> What to produce
Every entry below should be repeated exactly; the pictures should not.

Extracted data entries:
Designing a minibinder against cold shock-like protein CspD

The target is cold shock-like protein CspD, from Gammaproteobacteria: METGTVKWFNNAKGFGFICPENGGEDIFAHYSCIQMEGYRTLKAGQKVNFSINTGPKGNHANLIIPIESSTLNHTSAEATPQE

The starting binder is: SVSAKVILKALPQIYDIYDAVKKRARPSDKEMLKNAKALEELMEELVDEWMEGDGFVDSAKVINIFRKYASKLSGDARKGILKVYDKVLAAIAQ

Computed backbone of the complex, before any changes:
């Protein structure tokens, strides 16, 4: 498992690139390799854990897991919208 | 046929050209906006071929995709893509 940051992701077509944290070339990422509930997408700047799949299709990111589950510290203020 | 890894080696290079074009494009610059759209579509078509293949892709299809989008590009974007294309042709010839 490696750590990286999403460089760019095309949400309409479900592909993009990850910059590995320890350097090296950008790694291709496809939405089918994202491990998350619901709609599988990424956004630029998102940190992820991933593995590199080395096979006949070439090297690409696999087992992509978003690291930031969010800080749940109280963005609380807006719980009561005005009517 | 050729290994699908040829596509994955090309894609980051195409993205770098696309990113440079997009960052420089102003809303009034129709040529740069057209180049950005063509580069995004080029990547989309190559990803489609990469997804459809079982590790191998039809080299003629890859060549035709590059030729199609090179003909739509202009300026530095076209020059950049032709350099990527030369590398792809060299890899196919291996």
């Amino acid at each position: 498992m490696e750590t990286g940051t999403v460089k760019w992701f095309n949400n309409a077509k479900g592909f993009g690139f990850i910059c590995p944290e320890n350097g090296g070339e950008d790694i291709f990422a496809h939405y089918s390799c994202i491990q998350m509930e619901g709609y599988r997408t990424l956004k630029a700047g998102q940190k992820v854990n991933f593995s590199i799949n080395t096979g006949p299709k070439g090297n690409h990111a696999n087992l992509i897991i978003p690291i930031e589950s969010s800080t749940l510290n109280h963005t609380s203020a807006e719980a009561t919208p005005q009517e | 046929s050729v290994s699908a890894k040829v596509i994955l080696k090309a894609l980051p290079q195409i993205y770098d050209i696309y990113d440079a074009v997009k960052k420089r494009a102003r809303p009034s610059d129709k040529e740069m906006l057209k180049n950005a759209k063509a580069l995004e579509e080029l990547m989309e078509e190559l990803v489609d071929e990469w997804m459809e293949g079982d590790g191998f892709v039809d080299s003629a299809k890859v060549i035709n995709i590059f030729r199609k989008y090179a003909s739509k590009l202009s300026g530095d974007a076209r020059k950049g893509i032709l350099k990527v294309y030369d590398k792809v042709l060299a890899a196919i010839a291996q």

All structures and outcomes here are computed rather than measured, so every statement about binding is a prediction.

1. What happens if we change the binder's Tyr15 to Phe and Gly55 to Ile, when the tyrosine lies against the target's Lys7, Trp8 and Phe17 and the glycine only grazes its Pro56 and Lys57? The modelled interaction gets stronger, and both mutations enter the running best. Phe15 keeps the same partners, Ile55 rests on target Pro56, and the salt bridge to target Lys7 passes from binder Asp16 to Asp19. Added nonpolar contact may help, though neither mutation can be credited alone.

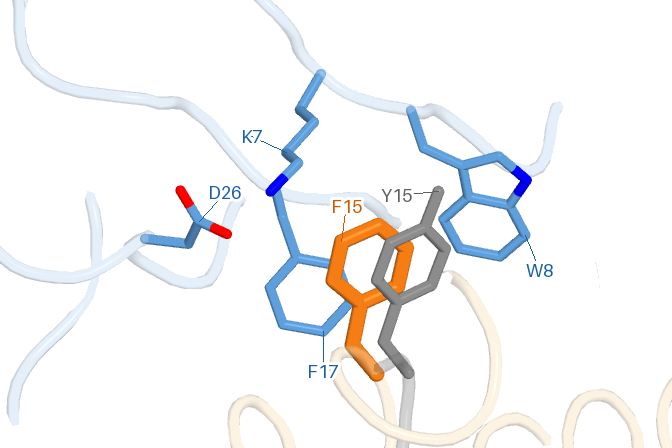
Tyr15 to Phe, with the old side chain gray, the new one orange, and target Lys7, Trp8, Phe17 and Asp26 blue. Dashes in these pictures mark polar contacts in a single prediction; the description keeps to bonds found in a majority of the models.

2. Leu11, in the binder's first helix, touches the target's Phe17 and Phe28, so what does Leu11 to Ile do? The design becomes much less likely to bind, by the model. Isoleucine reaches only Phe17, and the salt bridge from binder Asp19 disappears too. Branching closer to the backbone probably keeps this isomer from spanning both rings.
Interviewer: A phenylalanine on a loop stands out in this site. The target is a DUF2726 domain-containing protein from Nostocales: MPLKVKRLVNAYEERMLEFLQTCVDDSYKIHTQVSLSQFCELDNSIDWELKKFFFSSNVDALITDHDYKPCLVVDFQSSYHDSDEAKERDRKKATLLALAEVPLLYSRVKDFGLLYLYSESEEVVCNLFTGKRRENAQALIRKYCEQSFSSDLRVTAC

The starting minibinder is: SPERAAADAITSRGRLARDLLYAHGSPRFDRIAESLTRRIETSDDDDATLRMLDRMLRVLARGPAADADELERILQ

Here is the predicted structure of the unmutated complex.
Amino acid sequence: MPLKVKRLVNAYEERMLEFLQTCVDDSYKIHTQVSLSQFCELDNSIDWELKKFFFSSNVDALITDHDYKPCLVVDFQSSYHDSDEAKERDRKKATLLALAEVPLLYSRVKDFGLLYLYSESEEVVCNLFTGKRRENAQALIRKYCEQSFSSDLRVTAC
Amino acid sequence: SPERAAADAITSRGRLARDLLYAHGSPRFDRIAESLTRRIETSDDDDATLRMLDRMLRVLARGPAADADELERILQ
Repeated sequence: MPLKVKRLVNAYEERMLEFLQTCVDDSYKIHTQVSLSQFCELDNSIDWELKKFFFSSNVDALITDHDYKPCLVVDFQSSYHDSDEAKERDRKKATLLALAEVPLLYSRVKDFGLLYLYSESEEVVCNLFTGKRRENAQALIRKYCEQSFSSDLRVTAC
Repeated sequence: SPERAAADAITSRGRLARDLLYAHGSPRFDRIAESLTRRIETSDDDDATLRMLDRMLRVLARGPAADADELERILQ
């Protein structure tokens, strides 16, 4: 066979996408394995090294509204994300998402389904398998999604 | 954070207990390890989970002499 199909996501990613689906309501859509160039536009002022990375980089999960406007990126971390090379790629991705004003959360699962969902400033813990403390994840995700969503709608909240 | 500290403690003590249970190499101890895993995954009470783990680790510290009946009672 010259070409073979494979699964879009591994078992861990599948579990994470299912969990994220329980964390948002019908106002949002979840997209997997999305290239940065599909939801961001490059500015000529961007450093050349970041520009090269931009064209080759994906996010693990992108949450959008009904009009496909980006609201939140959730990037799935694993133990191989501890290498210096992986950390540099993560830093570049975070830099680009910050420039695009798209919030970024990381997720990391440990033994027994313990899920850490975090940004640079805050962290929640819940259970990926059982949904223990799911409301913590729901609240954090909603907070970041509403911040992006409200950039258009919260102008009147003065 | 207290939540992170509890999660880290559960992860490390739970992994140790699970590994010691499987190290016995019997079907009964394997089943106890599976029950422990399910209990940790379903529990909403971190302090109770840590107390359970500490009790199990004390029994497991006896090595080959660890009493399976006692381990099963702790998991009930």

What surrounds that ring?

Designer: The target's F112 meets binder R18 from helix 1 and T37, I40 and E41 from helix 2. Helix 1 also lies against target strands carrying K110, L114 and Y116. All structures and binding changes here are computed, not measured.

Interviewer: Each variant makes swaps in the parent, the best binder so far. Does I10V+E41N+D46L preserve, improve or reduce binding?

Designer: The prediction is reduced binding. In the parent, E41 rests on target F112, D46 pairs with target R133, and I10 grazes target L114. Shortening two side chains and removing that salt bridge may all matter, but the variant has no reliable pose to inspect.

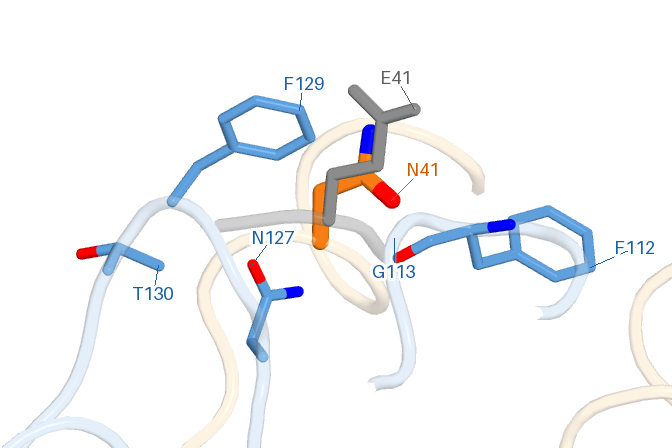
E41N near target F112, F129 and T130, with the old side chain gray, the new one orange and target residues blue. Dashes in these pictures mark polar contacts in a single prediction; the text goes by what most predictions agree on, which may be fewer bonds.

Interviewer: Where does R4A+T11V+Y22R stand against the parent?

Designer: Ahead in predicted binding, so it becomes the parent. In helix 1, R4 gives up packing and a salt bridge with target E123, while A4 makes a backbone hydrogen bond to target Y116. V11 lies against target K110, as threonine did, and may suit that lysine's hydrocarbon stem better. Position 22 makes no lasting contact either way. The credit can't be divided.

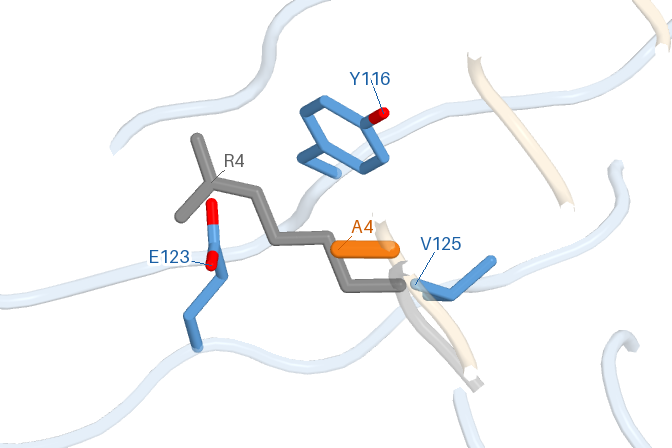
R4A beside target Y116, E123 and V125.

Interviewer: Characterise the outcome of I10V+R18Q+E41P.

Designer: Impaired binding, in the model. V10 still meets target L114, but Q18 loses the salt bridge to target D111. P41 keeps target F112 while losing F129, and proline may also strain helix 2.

> Response
Designing a minibinder against cold shock-like protein CspD

The target is cold shock-like protein CspD, from Gammaproteobacteria: METGTVKWFNNAKGFGFICPENGGEDIFAHYSCIQMEGYRTLKAGQKVNFSINTGPKGNHANLIIPIESSTLNHTSAEATPQE

The starting binder is: SVSAKVILKALPQIYDIYDAVKKRARPSDKEMLKNAKALEELMEELVDEWMEGDGFVDSAKVINIFRKYASKLSGDARKGILKVYDKVLAAIAQ

Computed backbone of the complex, before any changes:
């Protein structure tokens, strides 16, 4: 498992690139390799854990897991919208 | 046929050209906006071929995709893509 940051992701077509944290070339990422509930997408700047799949299709990111589950510290203020 | 890894080696290079074009494009610059759209579509078509293949892709299809989008590009974007294309042709010839 490696750590990286999403460089760019095309949400309409479900592909993009990850910059590995320890350097090296950008790694291709496809939405089918994202491990998350619901709609599988990424956004630029998102940190992820991933593995590199080395096979006949070439090297690409696999087992992509978003690291930031969010800080749940109280963005609380807006719980009561005005009517 | 050729290994699908040829596509994955090309894609980051195409993205770098696309990113440079997009960052420089102003809303009034129709040529740069057209180049950005063509580069995004080029990547989309190559990803489609990469997804459809079982590790191998039809080299003629890859060549035709590059030729199609090179003909739509202009300026530095076209020059950049032709350099990527030369590398792809060299890899196919291996």
């Amino acid at each position: 498992m490696e750590t990286g940051t999403v460089k760019w992701f095309n949400n309409a077509k479900g592909f993009g690139f990850i910059c590995p944290e320890n350097g090296g070339e950008d790694i291709f990422a496809h939405y089918s390799c994202i491990q998350m509930e619901g709609y599988r997408t990424l956004k630029a700047g998102q940190k992820v854990n991933f593995s590199i799949n080395t096979g006949p299709k070439g090297n690409h990111a696999n087992l992509i897991i978003p690291i930031e589950s969010s800080t749940l510290n109280h963005t609380s203020a807006e719980a009561t919208p005005q009517e | 046929s050729v290994s699908a890894k040829v596509i994955l080696k090309a894609l980051p290079q195409i993205y770098d050209i696309y990113d440079a074009v997009k960052k420089r494009a102003r809303p009034s610059d129709k040529e740069m906006l057209k180049n950005a759209k063509a580069l995004e579509e080029l990547m989309e078509e190559l990803v489609d071929e990469w997804m459809e293949g079982d590790g191998f892709v039809d080299s003629a299809k890859v060549i035709n995709i590059f030729r199609k989008y090179a003909s739509k590009l202009s300026g530095d974007a076209r020059k950049g893509i032709l350099k990527v294309y030369d590398k792809v042709l060299a890899a196919i010839a291996q």

All structures and outcomes here are computed rather than measured, so every statement about binding is a prediction.

1. What happens if we change the binder's Tyr15 to Phe and Gly55 to Ile, when the tyrosine lies against the target's Lys7, Trp8 and Phe17 and the glycine only grazes its Pro56 and Lys57? The modelled interaction gets stronger, and both mutations enter the running best. Phe15 keeps the same partners, Ile55 rests on target Pro56, and the salt bridge to target Lys7 passes from binder Asp16 to Asp19. Added nonpolar contact may help, though neither mutation can be credited alone.

Tyr15 to Phe, with the old side chain gray, the new one orange, and target Lys7, Trp8, Phe17 and Asp26 blue. Dashes in these pictures mark polar contacts in a single prediction; the description keeps to bonds found in a majority of the models.

2. Leu11, in the binder's first helix, touches the target's Phe17 and Phe28, so what does Leu11 to Ile do? The design becomes much less likely to bind, by the model. Isoleucine reaches only Phe17, and the salt bridge from binder Asp19 disappears too. Branching closer to the backbone probably keeps this isomer from spanning both rings.
Interviewer: A phenylalanine on a loop stands out in this site. The target is a DUF2726 domain-containing protein from Nostocales: MPLKVKRLVNAYEERMLEFLQTCVDDSYKIHTQVSLSQFCELDNSIDWELKKFFFSSNVDALITDHDYKPCLVVDFQSSYHDSDEAKERDRKKATLLALAEVPLLYSRVKDFGLLYLYSESEEVVCNLFTGKRRENAQALIRKYCEQSFSSDLRVTAC

The starting minibinder is: SPERAAADAITSRGRLARDLLYAHGSPRFDRIAESLTRRIETSDDDDATLRMLDRMLRVLARGPAADADELERILQ

Here is the predicted structure of the unmutated complex.
Amino acid sequence: MPLKVKRLVNAYEERMLEFLQTCVDDSYKIHTQVSLSQFCELDNSIDWELKKFFFSSNVDALITDHDYKPCLVVDFQSSYHDSDEAKERDRKKATLLALAEVPLLYSRVKDFGLLYLYSESEEVVCNLFTGKRRENAQALIRKYCEQSFSSDLRVTAC
Amino acid sequence: SPERAAADAITSRGRLARDLLYAHGSPRFDRIAESLTRRIETSDDDDATLRMLDRMLRVLARGPAADADELERILQ
Repeated sequence: MPLKVKRLVNAYEERMLEFLQTCVDDSYKIHTQVSLSQFCELDNSIDWELKKFFFSSNVDALITDHDYKPCLVVDFQSSYHDSDEAKERDRKKATLLALAEVPLLYSRVKDFGLLYLYSESEEVVCNLFTGKRRENAQALIRKYCEQSFSSDLRVTAC
Repeated sequence: SPERAAADAITSRGRLARDLLYAHGSPRFDRIAESLTRRIETSDDDDATLRMLDRMLRVLARGPAADADELERILQ
């Protein structure tokens, strides 16, 4: 066979996408394995090294509204994300998402389904398998999604 | 954070207990390890989970002499 199909996501990613689906309501859509160039536009002022990375980089999960406007990126971390090379790629991705004003959360699962969902400033813990403390994840995700969503709608909240 | 500290403690003590249970190499101890895993995954009470783990680790510290009946009672 010259070409073979494979699964879009591994078992861990599948579990994470299912969990994220329980964390948002019908106002949002979840997209997997999305290239940065599909939801961001490059500015000529961007450093050349970041520009090269931009064209080759994906996010693990992108949450959008009904009009496909980006609201939140959730990037799935694993133990191989501890290498210096992986950390540099993560830093570049975070830099680009910050420039695009798209919030970024990381997720990391440990033994027994313990899920850490975090940004640079805050962290929640819940259970990926059982949904223990799911409301913590729901609240954090909603907070970041509403911040992006409200950039258009919260102008009147003065 | 207290939540992170509890999660880290559960992860490390739970992994140790699970590994010691499987190290016995019997079907009964394997089943106890599976029950422990399910209990940790379903529990909403971190302090109770840590107390359970500490009790199990004390029994497991006896090595080959660890009493399976006692381990099963702790998991009930």

What surrounds that ring?

Designer: The target's F112 meets binder R18 from helix 1 and T37, I40 and E41 from helix 2. Helix 1 also lies against target strands carrying K110, L114 and Y116. All structures and binding changes here are computed, not measured.

Interviewer: Each variant makes swaps in the parent, the best binder so far. Does I10V+E41N+D46L preserve, improve or reduce binding?

Designer: The prediction is reduced binding. In the parent, E41 rests on target F112, D46 pairs with target R133, and I10 grazes target L114. Shortening two side chains and removing that salt bridge may all matter, but the variant has no reliable pose to inspect.

E41N near target F112, F129 and T130, with the old side chain gray, the new one orange and target residues blue. Dashes in these pictures mark polar contacts in a single prediction; the text goes by what most predictions agree on, which may be fewer bonds.

Interviewer: Where does R4A+T11V+Y22R stand against the parent?

Designer: Ahead in predicted binding, so it becomes the parent. In helix 1, R4 gives up packing and a salt bridge with target E123, while A4 makes a backbone hydrogen bond to target Y116. V11 lies against target K110, as threonine did, and may suit that lysine's hydrocarbon stem better. Position 22 makes no lasting contact either way. The credit can't be divided.

R4A beside target Y116, E123 and V125.

Interviewer: Characterise the outcome of I10V+R18Q+E41P.

Designer: Impaired binding, in the model. V10 still meets target L114, but Q18 loses the salt bridge to target D111. P41 keeps target F112 while losing F129, and proline may also strain helix 2.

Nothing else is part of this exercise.